Start of Records shown

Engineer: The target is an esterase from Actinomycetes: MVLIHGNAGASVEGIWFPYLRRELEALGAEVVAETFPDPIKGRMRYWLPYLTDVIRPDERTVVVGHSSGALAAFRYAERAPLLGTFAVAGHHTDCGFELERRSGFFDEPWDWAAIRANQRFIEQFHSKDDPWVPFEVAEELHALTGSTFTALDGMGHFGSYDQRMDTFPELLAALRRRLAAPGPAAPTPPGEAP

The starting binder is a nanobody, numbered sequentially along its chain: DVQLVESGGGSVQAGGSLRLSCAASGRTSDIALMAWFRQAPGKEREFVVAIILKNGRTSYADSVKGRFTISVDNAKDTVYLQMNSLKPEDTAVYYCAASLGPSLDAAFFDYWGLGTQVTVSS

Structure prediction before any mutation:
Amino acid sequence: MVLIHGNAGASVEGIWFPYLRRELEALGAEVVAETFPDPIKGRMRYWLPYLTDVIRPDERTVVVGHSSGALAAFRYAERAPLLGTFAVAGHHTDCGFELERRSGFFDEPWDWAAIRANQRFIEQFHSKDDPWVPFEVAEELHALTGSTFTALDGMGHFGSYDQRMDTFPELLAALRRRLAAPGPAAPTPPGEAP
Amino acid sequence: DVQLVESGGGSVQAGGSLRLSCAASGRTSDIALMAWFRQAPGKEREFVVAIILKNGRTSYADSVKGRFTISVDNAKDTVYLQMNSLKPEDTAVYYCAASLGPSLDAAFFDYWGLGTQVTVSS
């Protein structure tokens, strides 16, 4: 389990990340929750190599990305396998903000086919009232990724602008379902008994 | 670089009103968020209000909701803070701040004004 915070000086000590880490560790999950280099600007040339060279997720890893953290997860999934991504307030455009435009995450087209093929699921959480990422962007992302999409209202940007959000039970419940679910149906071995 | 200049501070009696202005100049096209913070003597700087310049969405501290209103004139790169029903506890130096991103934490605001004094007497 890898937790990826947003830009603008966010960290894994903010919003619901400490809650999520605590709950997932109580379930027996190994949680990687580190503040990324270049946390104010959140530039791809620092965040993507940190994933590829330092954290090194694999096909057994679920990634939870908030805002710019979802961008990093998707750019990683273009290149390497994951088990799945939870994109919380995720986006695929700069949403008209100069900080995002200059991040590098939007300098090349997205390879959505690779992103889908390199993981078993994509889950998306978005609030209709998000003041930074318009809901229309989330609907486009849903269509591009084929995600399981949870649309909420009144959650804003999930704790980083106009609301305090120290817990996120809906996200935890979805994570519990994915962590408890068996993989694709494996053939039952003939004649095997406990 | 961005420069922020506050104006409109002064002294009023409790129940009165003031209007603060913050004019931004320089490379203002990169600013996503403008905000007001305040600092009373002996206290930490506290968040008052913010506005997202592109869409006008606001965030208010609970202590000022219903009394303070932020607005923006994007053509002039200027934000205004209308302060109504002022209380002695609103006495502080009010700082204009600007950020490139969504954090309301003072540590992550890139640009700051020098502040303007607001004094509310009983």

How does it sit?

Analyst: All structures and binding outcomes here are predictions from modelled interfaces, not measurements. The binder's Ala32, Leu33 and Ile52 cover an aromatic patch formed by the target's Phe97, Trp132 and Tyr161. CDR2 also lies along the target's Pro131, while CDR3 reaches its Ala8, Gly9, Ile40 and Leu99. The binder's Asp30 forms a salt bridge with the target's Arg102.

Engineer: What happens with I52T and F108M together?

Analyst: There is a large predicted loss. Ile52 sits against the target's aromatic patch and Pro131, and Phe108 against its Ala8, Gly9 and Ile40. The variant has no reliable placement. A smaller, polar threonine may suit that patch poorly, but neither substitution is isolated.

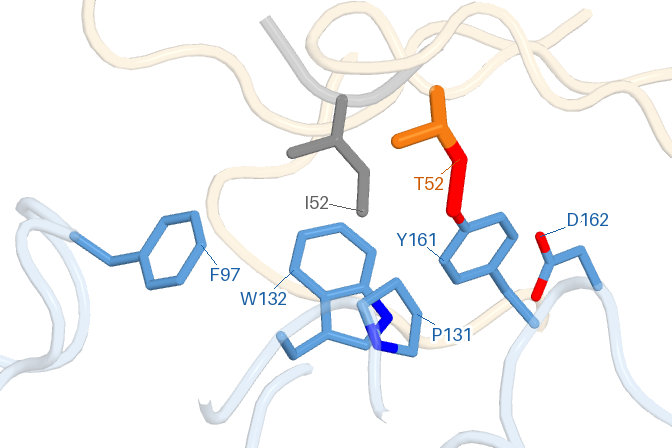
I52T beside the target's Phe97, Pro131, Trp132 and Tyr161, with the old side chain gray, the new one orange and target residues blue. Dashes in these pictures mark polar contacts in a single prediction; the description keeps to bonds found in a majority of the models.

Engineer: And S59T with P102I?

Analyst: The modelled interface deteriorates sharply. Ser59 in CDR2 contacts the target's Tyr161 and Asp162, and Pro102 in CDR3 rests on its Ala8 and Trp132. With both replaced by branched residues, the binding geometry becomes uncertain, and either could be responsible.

End of Records shown
Start of Records shown

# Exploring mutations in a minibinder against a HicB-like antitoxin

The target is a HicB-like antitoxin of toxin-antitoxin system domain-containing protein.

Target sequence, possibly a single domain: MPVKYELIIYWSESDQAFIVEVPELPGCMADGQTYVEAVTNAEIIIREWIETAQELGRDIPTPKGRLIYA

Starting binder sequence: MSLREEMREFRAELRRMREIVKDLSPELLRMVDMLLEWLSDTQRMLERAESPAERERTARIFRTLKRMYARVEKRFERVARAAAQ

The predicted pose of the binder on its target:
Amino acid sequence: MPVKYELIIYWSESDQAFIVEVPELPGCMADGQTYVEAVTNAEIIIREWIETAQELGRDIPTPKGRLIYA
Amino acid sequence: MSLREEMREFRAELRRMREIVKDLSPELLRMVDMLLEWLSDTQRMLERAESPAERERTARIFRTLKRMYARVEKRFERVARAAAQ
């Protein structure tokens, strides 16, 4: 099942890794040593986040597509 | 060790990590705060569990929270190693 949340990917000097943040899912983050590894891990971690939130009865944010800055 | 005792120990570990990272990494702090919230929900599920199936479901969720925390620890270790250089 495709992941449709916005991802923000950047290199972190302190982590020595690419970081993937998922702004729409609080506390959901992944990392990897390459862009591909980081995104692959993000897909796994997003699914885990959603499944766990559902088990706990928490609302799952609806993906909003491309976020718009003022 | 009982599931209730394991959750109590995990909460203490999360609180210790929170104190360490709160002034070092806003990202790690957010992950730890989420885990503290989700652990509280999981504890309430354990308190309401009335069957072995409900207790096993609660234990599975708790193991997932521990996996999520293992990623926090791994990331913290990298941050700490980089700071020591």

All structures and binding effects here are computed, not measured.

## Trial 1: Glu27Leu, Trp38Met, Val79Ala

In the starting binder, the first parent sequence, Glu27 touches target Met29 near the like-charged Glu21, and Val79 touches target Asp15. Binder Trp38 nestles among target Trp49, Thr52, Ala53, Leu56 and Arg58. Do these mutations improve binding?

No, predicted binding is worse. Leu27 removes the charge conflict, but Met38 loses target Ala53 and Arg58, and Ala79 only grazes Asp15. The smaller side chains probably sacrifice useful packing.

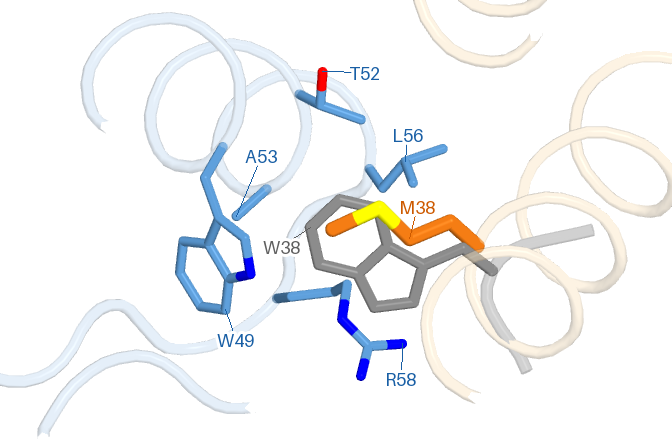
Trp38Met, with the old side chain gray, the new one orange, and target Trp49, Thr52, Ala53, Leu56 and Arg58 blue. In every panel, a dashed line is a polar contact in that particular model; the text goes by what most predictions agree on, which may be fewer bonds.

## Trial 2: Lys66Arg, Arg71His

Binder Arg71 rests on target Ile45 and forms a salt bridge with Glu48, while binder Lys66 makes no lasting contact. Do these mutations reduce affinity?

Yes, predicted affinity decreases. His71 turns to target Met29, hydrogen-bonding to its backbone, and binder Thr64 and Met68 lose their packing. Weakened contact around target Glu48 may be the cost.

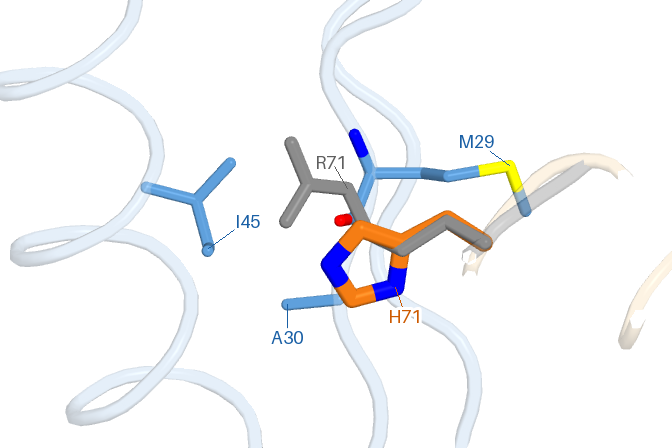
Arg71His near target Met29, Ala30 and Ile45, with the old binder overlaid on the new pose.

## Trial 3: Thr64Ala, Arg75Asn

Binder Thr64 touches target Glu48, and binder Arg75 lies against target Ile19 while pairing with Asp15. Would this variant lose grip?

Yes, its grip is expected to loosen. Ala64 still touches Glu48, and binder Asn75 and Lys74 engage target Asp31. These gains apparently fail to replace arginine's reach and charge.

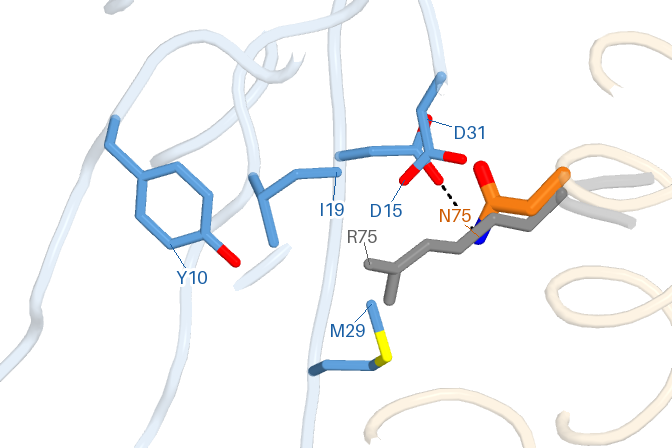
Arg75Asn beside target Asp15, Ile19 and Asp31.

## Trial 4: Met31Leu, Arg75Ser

End of Records shown
Start of Records shown

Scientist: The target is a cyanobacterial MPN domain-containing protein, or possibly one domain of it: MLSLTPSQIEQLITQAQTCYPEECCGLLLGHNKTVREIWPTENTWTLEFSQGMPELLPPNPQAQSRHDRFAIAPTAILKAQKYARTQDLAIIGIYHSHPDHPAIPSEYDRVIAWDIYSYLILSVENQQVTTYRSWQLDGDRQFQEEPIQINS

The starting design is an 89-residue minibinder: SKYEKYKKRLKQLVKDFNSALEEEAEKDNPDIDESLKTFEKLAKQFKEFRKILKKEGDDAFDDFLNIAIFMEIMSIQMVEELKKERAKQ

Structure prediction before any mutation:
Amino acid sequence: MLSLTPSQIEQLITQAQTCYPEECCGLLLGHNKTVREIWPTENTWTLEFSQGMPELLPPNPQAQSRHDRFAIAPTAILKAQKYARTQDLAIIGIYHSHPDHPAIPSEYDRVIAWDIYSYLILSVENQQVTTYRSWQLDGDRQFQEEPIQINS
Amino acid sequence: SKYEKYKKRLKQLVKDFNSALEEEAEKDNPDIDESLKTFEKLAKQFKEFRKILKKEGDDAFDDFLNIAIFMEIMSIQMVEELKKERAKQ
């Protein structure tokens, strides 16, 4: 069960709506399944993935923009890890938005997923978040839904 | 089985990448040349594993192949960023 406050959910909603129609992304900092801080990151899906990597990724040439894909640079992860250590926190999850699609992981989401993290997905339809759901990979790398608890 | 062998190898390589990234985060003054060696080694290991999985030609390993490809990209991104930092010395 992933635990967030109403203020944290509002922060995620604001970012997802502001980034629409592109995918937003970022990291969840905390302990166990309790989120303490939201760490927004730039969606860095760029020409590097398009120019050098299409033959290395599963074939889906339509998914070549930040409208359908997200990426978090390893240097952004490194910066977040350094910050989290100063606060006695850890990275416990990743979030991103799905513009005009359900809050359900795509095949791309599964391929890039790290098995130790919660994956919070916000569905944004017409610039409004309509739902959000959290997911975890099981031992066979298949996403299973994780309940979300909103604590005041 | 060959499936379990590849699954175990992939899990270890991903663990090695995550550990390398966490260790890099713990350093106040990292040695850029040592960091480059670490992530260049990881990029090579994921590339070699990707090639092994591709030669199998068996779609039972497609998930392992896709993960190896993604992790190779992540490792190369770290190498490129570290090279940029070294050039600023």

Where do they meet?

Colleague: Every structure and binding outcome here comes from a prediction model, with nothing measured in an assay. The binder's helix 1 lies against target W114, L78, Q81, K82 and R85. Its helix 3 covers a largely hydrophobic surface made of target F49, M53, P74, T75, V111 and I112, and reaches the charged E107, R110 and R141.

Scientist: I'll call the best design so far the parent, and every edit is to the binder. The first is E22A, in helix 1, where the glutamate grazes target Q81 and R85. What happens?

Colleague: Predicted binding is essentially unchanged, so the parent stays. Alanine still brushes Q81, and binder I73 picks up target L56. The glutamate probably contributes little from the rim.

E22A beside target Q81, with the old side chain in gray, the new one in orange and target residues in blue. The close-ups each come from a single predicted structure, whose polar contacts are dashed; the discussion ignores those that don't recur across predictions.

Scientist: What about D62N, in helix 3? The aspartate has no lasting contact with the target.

End of Records shown

Task brief: Scan the records above and report every line with the string "lasting".

Output:
Binder Arg71 rests on target Ile45 and forms a salt bridge with Glu48, while binder Lys66 makes no lasting contact. Do these mutations reduce affinity?
Scientist: What about D62N, in helix 3? The aspartate has no lasting contact with the target.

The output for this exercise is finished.